Ruth Beesch, vice-diretora de administração do Museu Judaico de Nova York, afirmou que pesquisar objetos rituais e artigos judaicos às vezes é impossível, já que não há marcas de identificação, nem rótulos.
Verba
Para complicar a situação em Viena, o museu não tinha verba suficiente, segundo Spera. Durante os cinco primeiros anos de existência, o museu não possuía um endereço próprio. Em 1993, ele se fixou no Palais Eskeles, a antiga residência de um banqueiro judeu que ajudou a fundar o Banco Nacional da Áustria. Em 2000, foi aberto um segundo local na Judenplatz, ao lado das fundações escavadas de uma sinagoga medieval.
Julie-Marthe Cohen, curadora do Museu Histórico Judaico de Amsterdã e autora de Neglected Witnesses: The Fate of Jewish Ceremonial Objects During the Second World War (Testemunhas negligenciadas: o destino de objetos judaicos cerimoniais durante a 2ª Guerra Mundial, em tradução livre), afirmou por e-mail que, "em geral, a falta de verba impede museus judaicos de fazerem pesquisas de origem".
Spera afirmou que os pedidos de verba para fazer esse tipo de pesquisa foram negados pela prefeitura e que o museu não pode pedir verbas federais destinadas a investigações de restituição.

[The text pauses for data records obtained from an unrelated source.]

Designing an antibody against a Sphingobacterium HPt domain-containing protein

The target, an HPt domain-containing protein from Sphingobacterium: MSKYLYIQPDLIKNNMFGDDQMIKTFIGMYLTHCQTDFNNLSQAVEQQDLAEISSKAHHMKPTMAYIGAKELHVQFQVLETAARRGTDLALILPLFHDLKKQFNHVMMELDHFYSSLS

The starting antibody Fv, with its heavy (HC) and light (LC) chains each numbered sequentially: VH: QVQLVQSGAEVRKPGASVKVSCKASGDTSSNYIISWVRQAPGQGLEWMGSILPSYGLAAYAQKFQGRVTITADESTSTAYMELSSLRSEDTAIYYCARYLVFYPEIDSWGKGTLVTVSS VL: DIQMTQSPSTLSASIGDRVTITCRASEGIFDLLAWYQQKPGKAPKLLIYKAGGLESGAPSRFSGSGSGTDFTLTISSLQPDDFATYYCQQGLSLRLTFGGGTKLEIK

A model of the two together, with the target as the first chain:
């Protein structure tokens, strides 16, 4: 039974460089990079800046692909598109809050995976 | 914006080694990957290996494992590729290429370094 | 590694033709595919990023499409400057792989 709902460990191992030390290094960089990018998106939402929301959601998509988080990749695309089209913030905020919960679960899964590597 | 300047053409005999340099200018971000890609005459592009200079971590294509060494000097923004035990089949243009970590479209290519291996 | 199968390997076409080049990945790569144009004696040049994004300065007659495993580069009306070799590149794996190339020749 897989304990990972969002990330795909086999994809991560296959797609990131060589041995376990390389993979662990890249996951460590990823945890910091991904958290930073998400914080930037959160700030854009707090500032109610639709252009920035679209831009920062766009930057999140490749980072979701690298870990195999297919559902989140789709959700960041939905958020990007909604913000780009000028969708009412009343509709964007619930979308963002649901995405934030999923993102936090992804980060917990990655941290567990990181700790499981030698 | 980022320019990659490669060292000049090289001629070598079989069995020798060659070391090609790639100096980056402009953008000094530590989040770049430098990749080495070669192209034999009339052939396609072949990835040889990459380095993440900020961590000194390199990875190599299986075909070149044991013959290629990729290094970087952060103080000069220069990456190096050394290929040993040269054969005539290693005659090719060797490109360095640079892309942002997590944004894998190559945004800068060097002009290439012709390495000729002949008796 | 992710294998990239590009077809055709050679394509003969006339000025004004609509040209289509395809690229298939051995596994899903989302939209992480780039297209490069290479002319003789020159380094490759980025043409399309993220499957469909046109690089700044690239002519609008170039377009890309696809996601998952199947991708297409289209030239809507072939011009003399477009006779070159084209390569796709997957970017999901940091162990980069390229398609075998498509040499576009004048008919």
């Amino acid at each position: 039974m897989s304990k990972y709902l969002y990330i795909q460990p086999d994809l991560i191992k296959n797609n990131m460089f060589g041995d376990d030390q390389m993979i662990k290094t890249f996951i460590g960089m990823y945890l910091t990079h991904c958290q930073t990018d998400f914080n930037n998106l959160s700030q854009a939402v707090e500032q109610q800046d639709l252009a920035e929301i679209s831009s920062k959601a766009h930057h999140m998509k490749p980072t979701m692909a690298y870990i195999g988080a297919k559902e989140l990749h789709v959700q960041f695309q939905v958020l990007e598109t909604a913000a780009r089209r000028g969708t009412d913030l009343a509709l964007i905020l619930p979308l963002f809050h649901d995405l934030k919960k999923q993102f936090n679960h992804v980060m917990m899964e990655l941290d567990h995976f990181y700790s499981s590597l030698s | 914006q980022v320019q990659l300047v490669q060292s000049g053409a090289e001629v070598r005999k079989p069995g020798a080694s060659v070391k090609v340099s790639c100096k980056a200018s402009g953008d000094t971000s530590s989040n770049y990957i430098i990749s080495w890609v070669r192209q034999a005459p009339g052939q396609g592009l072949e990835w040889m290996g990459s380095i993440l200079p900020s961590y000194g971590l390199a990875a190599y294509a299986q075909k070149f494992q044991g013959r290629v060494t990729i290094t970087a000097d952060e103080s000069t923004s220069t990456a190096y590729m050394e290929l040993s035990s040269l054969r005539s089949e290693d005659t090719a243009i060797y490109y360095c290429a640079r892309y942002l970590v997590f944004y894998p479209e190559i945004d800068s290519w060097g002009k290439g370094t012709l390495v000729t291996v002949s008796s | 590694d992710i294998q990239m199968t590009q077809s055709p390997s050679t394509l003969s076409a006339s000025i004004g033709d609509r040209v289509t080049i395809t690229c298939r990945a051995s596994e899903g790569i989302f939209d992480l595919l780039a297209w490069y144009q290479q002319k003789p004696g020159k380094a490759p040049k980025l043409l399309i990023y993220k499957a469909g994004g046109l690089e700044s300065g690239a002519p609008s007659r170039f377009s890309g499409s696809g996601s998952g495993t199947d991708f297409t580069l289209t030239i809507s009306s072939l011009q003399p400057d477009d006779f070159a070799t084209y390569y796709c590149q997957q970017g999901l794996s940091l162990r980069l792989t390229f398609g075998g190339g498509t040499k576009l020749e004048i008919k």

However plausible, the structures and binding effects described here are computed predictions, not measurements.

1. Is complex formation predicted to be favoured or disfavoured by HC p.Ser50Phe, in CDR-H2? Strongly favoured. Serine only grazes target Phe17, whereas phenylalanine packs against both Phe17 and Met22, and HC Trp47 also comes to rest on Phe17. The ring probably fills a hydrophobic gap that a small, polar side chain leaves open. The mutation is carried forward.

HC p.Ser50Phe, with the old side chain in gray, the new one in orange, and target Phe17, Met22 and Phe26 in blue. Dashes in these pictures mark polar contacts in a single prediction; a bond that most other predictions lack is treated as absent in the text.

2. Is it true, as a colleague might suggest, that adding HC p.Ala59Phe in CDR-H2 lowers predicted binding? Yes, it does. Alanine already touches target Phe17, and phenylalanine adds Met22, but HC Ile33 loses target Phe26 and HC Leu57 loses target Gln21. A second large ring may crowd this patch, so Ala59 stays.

Segundo Spera, quanto ao orçamento do próprio museu, o Palais Eskeles precisava desesperadamente de reparos quando ela assumiu o cargo. Os elevadores não funcionavam, não havia computadores e o ar-condicionado estava quebrado, o que impedia a realização de controles climáticos vitais. Por necessidade, sua primeira prioridade foi o reparo da infraestrutura, afirmou Spera. "A alternativa era fechar as portas."
Ela liderou um grande projeto de reforma que foi concluído em novembro de 2011. Segundo Spera, quando a reforma ficou pronta, ela contratou uma pessoa para pesquisar em meio período a origem do acervo, trabalhando 10 horas por semana.
Em setembro o museu apresentou suas primeiras pesquisas de origem ao Comitê de Restituição de Viena, uma organização governamental, e para a diretoria do Israelitischen Kultusgemeinde, o órgão oficial que representa os judeus de Viena.
Ao todo, a lista continha 61 objetos, incluindo o quadro Paisagem Italiana, de Epstein, um artista judeu cuja assinatura era frequentemente apagada dos quadros pelos nazistas.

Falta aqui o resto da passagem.